Container shipping outlook bleak as tonnage glut continues
The outlook for the global container shipping market remains bleak as analysts continued to blame the severe tonnage glut that is not expected to diminish any time soon.
With roughly 85% of the world's existing orderbook for containerships to be delivered by 31 December 2015, there will be a need to scrap 25% of all boxships of more than 3,000 teu in order to maintain the current 'overcapacity', according to Alan Murphy, chief operating officer and partner at SeaIntel Maritime Analysis.
And despite global demand registering positive growth of 4-6% a year, it is still not enough to absorb the excess shipping tonnage, Murphy told delegates at the TOC Container Supply Chain conference held in Singapore on Tuesday.
Another analyst Alphaliner forecast that new tonnage hitting the waters will be at an average of 360,000-470,000 teu per quarter going into 2015, up from 345,000 teu per quarter at present, pointing to capacity growth of 7-8% on compounded average basis.

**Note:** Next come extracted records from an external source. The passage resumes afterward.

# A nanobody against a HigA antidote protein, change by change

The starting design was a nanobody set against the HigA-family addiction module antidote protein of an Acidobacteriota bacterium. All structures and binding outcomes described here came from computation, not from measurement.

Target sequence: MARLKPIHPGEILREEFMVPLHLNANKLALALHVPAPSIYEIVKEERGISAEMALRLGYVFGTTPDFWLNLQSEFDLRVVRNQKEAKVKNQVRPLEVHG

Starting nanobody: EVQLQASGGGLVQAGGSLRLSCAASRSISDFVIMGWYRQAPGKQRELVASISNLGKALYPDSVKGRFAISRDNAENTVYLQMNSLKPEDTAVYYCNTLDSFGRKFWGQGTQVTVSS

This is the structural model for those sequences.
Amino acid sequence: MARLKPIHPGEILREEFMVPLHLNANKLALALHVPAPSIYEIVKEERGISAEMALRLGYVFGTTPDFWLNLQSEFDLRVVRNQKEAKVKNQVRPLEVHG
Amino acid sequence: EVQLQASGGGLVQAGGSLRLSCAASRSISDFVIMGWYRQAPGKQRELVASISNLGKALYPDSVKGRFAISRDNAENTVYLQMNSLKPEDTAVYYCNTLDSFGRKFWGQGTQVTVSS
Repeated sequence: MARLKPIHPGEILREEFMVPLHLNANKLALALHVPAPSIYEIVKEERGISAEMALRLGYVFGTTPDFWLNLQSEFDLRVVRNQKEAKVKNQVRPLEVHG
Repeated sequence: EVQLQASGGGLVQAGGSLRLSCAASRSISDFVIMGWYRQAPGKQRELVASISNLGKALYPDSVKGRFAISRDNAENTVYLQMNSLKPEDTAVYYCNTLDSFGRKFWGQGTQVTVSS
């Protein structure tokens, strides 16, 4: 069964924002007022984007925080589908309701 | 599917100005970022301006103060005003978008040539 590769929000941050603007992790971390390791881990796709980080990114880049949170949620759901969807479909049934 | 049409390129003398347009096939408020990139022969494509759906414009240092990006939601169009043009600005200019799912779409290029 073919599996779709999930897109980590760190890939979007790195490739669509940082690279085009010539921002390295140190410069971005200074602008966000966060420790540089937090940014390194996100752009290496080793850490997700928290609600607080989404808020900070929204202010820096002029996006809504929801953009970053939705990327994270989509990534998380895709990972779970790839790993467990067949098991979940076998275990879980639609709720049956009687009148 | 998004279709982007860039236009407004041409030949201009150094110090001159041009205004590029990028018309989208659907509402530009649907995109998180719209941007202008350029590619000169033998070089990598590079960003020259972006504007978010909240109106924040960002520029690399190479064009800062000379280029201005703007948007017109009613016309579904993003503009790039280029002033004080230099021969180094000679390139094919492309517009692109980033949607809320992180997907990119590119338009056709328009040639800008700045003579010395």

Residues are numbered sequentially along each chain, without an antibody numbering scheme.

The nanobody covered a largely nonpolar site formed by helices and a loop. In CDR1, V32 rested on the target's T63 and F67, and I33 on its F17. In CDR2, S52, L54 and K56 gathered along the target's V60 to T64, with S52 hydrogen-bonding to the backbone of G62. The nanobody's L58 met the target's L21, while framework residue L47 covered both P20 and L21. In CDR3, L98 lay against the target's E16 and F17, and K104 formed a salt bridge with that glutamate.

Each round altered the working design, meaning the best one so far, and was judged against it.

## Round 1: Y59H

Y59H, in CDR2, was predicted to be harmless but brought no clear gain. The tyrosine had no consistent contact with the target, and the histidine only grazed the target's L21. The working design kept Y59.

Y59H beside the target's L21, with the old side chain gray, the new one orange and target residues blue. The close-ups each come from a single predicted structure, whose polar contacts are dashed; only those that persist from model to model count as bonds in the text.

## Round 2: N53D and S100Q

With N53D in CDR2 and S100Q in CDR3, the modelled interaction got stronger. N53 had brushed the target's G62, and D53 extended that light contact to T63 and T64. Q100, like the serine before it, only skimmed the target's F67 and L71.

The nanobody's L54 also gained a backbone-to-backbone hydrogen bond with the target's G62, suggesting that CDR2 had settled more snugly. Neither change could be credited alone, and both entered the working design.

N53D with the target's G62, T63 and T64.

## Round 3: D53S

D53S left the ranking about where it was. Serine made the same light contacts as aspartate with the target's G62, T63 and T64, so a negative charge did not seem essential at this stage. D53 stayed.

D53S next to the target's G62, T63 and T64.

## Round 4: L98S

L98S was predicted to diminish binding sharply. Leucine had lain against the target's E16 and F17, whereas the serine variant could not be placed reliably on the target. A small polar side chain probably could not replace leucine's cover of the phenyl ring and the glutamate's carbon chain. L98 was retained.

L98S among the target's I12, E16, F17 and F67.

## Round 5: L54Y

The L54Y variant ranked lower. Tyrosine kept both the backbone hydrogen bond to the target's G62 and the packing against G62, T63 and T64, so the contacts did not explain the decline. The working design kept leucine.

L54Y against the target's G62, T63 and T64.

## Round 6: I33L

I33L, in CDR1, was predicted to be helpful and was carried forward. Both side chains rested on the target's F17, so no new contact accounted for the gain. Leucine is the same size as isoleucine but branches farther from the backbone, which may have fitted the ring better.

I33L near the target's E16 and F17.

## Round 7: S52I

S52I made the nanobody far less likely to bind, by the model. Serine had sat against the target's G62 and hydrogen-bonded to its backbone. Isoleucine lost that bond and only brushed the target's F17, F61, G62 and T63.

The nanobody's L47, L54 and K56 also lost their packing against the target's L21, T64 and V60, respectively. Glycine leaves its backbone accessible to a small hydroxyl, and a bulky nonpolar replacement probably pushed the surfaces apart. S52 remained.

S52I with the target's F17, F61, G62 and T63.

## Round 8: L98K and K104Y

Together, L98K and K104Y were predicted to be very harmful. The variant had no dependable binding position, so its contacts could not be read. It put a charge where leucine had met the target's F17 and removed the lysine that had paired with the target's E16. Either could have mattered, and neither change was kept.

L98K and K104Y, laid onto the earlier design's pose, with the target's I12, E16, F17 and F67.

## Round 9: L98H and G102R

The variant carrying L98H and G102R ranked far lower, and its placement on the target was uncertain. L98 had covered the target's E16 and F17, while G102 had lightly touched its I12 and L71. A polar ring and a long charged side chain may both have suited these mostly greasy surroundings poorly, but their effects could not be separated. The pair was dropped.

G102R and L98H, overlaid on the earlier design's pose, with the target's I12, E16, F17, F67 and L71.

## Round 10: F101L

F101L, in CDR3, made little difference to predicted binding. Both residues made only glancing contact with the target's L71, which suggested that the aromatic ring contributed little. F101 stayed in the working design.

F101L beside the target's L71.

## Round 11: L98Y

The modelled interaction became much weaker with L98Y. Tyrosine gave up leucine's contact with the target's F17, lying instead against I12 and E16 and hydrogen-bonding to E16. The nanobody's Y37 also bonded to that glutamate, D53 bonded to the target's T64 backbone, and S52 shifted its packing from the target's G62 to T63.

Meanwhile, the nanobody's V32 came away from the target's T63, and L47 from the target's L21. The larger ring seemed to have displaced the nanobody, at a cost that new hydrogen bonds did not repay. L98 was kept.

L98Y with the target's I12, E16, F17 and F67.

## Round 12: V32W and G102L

“There will be no peace for container shipping with this massive build up of new capacity,” commented Tan Hua Joo, executive consultant at Alphaliner.

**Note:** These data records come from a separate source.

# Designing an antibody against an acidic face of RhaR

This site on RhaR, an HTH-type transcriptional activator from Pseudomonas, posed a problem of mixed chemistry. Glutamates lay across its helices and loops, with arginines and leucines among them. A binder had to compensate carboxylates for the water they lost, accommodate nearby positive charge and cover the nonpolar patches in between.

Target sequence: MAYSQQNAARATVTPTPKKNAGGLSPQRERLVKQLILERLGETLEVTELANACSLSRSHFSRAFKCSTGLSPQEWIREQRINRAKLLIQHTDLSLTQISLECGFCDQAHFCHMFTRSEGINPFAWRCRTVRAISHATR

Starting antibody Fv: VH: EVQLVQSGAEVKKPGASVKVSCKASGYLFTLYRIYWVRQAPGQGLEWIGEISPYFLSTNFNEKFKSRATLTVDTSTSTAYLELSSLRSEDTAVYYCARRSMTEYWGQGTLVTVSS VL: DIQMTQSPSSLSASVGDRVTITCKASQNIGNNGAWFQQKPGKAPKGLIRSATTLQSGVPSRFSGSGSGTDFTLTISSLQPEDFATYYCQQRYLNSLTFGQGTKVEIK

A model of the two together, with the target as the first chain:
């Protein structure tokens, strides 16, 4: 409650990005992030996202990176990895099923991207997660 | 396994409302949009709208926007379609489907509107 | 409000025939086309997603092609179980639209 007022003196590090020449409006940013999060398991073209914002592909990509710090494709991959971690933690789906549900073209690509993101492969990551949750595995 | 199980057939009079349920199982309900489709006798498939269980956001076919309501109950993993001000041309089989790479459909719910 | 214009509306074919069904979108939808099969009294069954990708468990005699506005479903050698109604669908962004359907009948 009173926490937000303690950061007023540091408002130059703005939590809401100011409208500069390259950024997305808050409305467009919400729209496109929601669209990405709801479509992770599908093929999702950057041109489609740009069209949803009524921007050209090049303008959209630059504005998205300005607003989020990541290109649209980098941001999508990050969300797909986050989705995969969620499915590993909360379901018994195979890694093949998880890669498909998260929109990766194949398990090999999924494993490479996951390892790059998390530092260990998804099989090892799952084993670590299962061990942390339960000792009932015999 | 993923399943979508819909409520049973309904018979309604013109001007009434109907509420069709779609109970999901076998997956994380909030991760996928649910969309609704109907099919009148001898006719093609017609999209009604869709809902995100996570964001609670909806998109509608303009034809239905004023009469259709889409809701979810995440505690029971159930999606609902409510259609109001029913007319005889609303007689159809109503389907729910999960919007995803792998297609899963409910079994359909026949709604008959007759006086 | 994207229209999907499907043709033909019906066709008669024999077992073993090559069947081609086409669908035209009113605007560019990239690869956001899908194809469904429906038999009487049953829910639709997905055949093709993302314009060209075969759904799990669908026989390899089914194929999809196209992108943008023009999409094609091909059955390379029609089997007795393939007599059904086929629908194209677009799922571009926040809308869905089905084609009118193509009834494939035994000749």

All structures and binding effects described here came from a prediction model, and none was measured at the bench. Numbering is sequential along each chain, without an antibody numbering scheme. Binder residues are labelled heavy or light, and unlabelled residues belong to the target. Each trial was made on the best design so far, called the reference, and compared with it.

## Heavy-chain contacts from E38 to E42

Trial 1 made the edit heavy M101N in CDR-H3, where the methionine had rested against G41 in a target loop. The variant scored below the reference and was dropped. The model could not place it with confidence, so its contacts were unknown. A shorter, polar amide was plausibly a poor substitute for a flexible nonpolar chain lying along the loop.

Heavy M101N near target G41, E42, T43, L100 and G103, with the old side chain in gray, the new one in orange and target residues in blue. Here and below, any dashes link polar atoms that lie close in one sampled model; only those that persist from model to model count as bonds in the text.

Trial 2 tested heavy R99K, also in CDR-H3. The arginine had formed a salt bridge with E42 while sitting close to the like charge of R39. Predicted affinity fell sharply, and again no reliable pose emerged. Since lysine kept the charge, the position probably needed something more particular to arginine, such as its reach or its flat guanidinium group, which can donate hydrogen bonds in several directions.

Tan added that the ratio of capacity growth versus vessel demolition rate is at an unhealthy level of 3:1, and idle ship capacity is somewhere between 5-8% of current tonnage.

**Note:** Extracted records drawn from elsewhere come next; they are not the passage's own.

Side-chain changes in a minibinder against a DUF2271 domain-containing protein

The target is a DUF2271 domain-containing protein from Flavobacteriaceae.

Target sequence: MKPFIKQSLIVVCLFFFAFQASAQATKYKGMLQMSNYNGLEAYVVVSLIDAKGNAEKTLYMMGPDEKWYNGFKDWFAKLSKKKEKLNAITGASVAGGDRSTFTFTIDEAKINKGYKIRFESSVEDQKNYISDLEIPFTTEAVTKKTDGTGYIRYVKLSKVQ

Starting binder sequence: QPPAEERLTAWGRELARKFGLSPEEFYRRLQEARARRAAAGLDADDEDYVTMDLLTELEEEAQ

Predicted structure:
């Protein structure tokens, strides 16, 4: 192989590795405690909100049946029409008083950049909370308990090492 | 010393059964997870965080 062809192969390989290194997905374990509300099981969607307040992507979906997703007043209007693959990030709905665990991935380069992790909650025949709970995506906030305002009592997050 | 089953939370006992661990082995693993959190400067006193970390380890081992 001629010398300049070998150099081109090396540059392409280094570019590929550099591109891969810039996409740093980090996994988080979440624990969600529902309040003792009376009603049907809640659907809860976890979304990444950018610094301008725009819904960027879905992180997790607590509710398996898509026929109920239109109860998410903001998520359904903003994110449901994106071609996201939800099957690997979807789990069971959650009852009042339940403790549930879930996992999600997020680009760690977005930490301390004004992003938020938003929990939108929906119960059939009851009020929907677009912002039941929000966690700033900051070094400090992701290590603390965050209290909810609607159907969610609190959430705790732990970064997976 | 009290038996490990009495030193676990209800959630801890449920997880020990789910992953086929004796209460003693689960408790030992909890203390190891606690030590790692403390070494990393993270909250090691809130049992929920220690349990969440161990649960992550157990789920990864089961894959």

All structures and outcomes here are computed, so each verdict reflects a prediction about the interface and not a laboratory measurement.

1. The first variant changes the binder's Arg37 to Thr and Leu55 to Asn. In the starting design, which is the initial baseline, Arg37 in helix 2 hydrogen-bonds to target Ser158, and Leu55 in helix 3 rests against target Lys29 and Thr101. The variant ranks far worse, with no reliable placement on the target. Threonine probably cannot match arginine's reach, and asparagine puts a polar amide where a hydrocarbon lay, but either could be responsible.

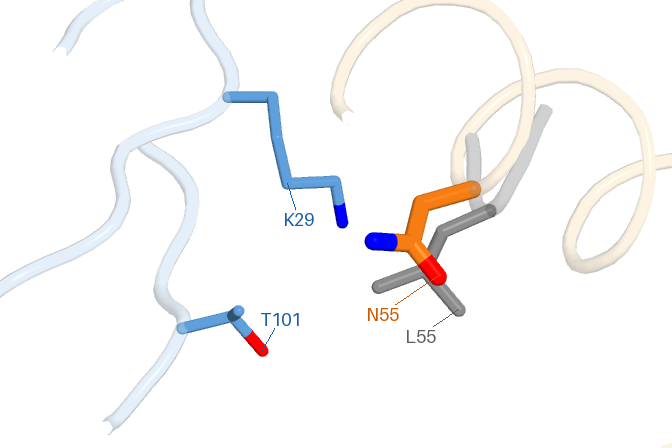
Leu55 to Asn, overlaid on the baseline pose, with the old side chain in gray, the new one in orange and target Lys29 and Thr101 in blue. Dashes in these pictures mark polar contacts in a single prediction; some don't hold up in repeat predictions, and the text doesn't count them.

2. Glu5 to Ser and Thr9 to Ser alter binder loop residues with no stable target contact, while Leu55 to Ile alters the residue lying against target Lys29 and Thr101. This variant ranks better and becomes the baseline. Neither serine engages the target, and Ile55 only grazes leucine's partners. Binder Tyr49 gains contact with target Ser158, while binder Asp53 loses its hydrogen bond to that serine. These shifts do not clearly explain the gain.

Thomas Riber Knudsen, chief executive Asia Pacific region of Maersk Line, the world's largest container line, noted that carriers had chalked up a collective net loss of some $1.58bn in the financial year ended 2013.
One of the greatest concerns for lines, apart from the excess capacity, is rising operating costs due largely to high bunker fuel prices, according to Knudsen. He pointed out that bunker fuel prices have risen by 12.5% on average per year over the last eight years.
Dirk Van Den Bosch, chief commercial officer at DP World's UAE region, said that the industry has to accept the reality that more capacity is going to churn out by shipyards, casting a long shadow over the container shipping market.
He noted that lines are “rapidly cascading down” excess capacity from the main east-west trades into regional trades, potentially upsetting the demand-supply equation in those regions.